◆ SOURCE DATA
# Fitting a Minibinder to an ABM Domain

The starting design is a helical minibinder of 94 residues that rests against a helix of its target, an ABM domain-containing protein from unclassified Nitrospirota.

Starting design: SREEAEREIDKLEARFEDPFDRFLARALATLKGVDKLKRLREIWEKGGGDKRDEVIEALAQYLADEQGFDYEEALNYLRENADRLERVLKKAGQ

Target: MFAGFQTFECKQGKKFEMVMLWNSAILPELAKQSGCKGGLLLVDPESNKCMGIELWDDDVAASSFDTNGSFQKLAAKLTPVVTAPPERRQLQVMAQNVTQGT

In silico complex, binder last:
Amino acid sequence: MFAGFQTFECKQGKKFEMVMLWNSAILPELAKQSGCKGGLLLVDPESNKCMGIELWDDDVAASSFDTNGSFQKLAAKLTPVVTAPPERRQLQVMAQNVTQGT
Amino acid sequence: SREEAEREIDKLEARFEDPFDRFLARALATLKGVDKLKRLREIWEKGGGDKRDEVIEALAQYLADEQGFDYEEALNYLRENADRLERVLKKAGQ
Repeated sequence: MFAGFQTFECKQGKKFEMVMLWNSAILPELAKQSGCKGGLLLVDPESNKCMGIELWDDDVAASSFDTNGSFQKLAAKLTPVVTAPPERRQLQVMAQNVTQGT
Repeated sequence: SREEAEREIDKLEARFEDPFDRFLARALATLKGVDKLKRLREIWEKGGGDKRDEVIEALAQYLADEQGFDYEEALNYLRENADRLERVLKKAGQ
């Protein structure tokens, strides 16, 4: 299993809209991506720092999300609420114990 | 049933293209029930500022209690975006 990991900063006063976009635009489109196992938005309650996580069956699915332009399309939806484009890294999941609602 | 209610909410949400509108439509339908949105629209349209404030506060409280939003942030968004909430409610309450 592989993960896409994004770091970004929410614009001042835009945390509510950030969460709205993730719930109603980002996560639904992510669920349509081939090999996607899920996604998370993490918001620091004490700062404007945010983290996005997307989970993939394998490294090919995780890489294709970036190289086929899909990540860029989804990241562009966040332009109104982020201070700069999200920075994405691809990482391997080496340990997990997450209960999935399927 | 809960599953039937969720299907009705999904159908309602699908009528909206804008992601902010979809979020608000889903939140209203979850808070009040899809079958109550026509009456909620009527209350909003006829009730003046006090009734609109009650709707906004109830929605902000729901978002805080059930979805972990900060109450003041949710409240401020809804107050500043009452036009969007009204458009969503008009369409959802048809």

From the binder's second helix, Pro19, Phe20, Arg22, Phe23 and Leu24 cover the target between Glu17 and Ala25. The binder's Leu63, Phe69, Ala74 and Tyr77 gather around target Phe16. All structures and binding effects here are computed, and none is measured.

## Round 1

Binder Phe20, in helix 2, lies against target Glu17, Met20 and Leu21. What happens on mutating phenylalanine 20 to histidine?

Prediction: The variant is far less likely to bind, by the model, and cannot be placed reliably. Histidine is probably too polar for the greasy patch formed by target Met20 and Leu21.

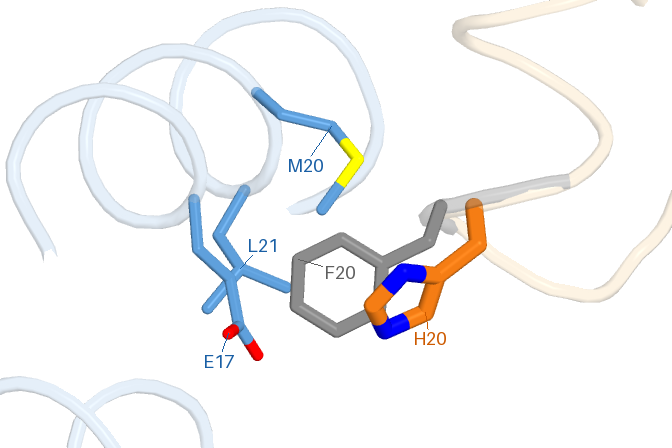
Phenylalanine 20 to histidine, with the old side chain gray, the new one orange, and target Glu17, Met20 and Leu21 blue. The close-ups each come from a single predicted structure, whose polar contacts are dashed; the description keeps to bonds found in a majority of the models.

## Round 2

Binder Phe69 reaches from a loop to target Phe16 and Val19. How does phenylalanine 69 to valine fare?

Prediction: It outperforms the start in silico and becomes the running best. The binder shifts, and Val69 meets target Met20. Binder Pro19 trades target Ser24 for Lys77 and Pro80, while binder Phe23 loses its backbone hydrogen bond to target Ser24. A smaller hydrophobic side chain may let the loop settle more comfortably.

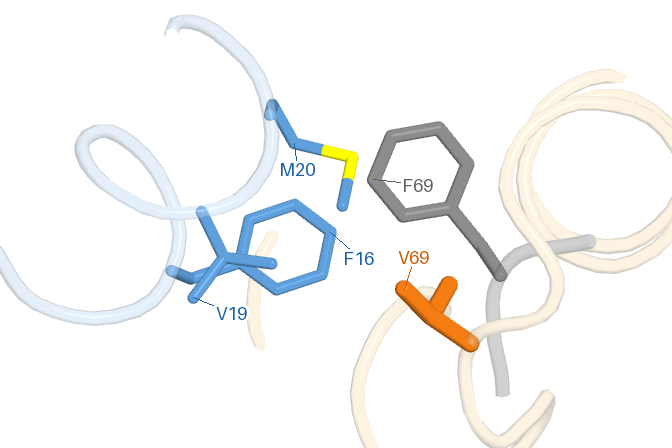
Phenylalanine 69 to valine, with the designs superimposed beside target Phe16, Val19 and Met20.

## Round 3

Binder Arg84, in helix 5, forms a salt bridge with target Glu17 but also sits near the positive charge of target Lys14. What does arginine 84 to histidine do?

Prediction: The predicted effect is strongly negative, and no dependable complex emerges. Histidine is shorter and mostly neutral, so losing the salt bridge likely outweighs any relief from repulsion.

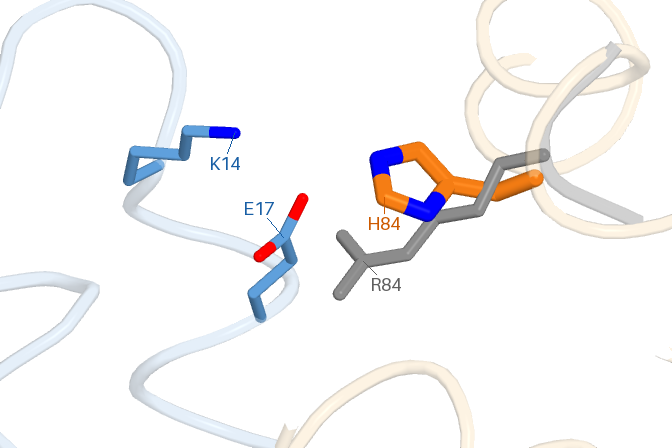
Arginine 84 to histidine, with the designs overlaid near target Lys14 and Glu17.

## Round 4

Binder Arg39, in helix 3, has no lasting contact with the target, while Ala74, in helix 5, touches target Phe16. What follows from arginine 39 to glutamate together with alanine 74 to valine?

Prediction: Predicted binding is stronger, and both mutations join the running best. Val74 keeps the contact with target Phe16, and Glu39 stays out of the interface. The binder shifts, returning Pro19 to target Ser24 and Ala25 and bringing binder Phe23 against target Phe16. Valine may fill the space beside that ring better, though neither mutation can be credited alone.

◆ WHAT IS EXPECTED
You need to copy every entry exactly, taking out only the pictures.

◆ RESULT FOR THIS TASK
# Fitting a Minibinder to an ABM Domain

The starting design is a helical minibinder of 94 residues that rests against a helix of its target, an ABM domain-containing protein from unclassified Nitrospirota.

Starting design: SREEAEREIDKLEARFEDPFDRFLARALATLKGVDKLKRLREIWEKGGGDKRDEVIEALAQYLADEQGFDYEEALNYLRENADRLERVLKKAGQ

Target: MFAGFQTFECKQGKKFEMVMLWNSAILPELAKQSGCKGGLLLVDPESNKCMGIELWDDDVAASSFDTNGSFQKLAAKLTPVVTAPPERRQLQVMAQNVTQGT

In silico complex, binder last:
Amino acid sequence: MFAGFQTFECKQGKKFEMVMLWNSAILPELAKQSGCKGGLLLVDPESNKCMGIELWDDDVAASSFDTNGSFQKLAAKLTPVVTAPPERRQLQVMAQNVTQGT
Amino acid sequence: SREEAEREIDKLEARFEDPFDRFLARALATLKGVDKLKRLREIWEKGGGDKRDEVIEALAQYLADEQGFDYEEALNYLRENADRLERVLKKAGQ
Repeated sequence: MFAGFQTFECKQGKKFEMVMLWNSAILPELAKQSGCKGGLLLVDPESNKCMGIELWDDDVAASSFDTNGSFQKLAAKLTPVVTAPPERRQLQVMAQNVTQGT
Repeated sequence: SREEAEREIDKLEARFEDPFDRFLARALATLKGVDKLKRLREIWEKGGGDKRDEVIEALAQYLADEQGFDYEEALNYLRENADRLERVLKKAGQ
């Protein structure tokens, strides 16, 4: 299993809209991506720092999300609420114990 | 049933293209029930500022209690975006 990991900063006063976009635009489109196992938005309650996580069956699915332009399309939806484009890294999941609602 | 209610909410949400509108439509339908949105629209349209404030506060409280939003942030968004909430409610309450 592989993960896409994004770091970004929410614009001042835009945390509510950030969460709205993730719930109603980002996560639904992510669920349509081939090999996607899920996604998370993490918001620091004490700062404007945010983290996005997307989970993939394998490294090919995780890489294709970036190289086929899909990540860029989804990241562009966040332009109104982020201070700069999200920075994405691809990482391997080496340990997990997450209960999935399927 | 809960599953039937969720299907009705999904159908309602699908009528909206804008992601902010979809979020608000889903939140209203979850808070009040899809079958109550026509009456909620009527209350909003006829009730003046006090009734609109009650709707906004109830929605902000729901978002805080059930979805972990900060109450003041949710409240401020809804107050500043009452036009969007009204458009969503008009369409959802048809």

From the binder's second helix, Pro19, Phe20, Arg22, Phe23 and Leu24 cover the target between Glu17 and Ala25. The binder's Leu63, Phe69, Ala74 and Tyr77 gather around target Phe16. All structures and binding effects here are computed, and none is measured.

## Round 1

Binder Phe20, in helix 2, lies against target Glu17, Met20 and Leu21. What happens on mutating phenylalanine 20 to histidine?

Prediction: The variant is far less likely to bind, by the model, and cannot be placed reliably. Histidine is probably too polar for the greasy patch formed by target Met20 and Leu21.

Phenylalanine 20 to histidine, with the old side chain gray, the new one orange, and target Glu17, Met20 and Leu21 blue. The close-ups each come from a single predicted structure, whose polar contacts are dashed; the description keeps to bonds found in a majority of the models.

## Round 2

Binder Phe69 reaches from a loop to target Phe16 and Val19. How does phenylalanine 69 to valine fare?

Prediction: It outperforms the start in silico and becomes the running best. The binder shifts, and Val69 meets target Met20. Binder Pro19 trades target Ser24 for Lys77 and Pro80, while binder Phe23 loses its backbone hydrogen bond to target Ser24. A smaller hydrophobic side chain may let the loop settle more comfortably.

Phenylalanine 69 to valine, with the designs superimposed beside target Phe16, Val19 and Met20.

## Round 3

Binder Arg84, in helix 5, forms a salt bridge with target Glu17 but also sits near the positive charge of target Lys14. What does arginine 84 to histidine do?

Prediction: The predicted effect is strongly negative, and no dependable complex emerges. Histidine is shorter and mostly neutral, so losing the salt bridge likely outweighs any relief from repulsion.

Arginine 84 to histidine, with the designs overlaid near target Lys14 and Glu17.

## Round 4

Binder Arg39, in helix 3, has no lasting contact with the target, while Ala74, in helix 5, touches target Phe16. What follows from arginine 39 to glutamate together with alanine 74 to valine?

Prediction: Predicted binding is stronger, and both mutations join the running best. Val74 keeps the contact with target Phe16, and Glu39 stays out of the interface. The binder shifts, returning Pro19 to target Ser24 and Ala25 and bringing binder Phe23 against target Phe16. Valine may fill the space beside that ring better, though neither mutation can be credited alone.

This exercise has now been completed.